### DATASET
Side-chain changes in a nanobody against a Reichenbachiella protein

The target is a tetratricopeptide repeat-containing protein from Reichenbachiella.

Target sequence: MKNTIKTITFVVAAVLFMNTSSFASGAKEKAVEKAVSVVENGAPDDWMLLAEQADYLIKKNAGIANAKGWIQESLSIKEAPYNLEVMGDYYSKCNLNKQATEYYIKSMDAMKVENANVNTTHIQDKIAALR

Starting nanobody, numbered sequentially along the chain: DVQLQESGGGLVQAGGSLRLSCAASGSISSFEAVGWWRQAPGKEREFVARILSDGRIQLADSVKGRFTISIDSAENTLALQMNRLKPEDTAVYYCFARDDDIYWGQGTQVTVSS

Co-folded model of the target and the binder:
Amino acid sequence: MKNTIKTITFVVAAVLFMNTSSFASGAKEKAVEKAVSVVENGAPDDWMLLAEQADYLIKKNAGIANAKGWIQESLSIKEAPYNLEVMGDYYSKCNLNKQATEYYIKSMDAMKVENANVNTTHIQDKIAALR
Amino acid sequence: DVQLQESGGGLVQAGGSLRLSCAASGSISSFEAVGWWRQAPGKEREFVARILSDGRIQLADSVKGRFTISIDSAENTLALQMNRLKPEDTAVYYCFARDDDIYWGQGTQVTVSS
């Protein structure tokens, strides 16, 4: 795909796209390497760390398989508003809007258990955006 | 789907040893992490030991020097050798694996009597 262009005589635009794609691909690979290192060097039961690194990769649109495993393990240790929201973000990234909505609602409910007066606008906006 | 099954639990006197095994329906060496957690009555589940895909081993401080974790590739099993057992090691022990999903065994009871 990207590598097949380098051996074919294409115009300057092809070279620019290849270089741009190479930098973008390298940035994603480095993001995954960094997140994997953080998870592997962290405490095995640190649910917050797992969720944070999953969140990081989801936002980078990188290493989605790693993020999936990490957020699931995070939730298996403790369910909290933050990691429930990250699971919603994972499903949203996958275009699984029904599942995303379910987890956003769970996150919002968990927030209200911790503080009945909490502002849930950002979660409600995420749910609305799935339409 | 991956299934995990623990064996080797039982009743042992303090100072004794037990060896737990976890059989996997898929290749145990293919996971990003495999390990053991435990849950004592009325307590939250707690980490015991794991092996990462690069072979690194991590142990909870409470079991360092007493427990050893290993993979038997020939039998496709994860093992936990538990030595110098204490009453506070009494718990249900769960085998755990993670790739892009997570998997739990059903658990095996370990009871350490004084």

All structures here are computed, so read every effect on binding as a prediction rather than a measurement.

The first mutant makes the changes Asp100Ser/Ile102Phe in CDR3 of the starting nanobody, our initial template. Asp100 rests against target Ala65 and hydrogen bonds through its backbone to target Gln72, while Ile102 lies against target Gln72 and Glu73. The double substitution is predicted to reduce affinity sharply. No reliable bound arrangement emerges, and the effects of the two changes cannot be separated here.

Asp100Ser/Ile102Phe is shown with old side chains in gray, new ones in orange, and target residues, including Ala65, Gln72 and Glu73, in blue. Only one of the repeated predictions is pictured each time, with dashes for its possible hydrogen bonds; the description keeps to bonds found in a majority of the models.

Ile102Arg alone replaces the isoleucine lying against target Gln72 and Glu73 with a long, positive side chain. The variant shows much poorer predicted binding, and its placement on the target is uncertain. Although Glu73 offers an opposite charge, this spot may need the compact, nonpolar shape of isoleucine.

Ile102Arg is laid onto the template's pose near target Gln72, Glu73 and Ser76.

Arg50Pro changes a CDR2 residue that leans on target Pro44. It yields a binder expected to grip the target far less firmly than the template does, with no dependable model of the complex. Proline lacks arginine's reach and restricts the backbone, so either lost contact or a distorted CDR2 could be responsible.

### HOW TO COMPLETE THIS TASK
Transcribe the lines from the first line of the records through the line that contains "Starting nanobody, numbered", both included, and add nothing else.

### RESULT OF THIS TASK
Side-chain changes in a nanobody against a Reichenbachiella protein

The target is a tetratricopeptide repeat-containing protein from Reichenbachiella.

Target sequence: MKNTIKTITFVVAAVLFMNTSSFASGAKEKAVEKAVSVVENGAPDDWMLLAEQADYLIKKNAGIANAKGWIQESLSIKEAPYNLEVMGDYYSKCNLNKQATEYYIKSMDAMKVENANVNTTHIQDKIAALR

Starting nanobody, numbered sequentially along the chain: DVQLQESGGGLVQAGGSLRLSCAASGSISSFEAVGWWRQAPGKEREFVARILSDGRIQLADSVKGRFTISIDSAENTLALQMNRLKPEDTAVYYCFARDDDIYWGQGTQVTVSS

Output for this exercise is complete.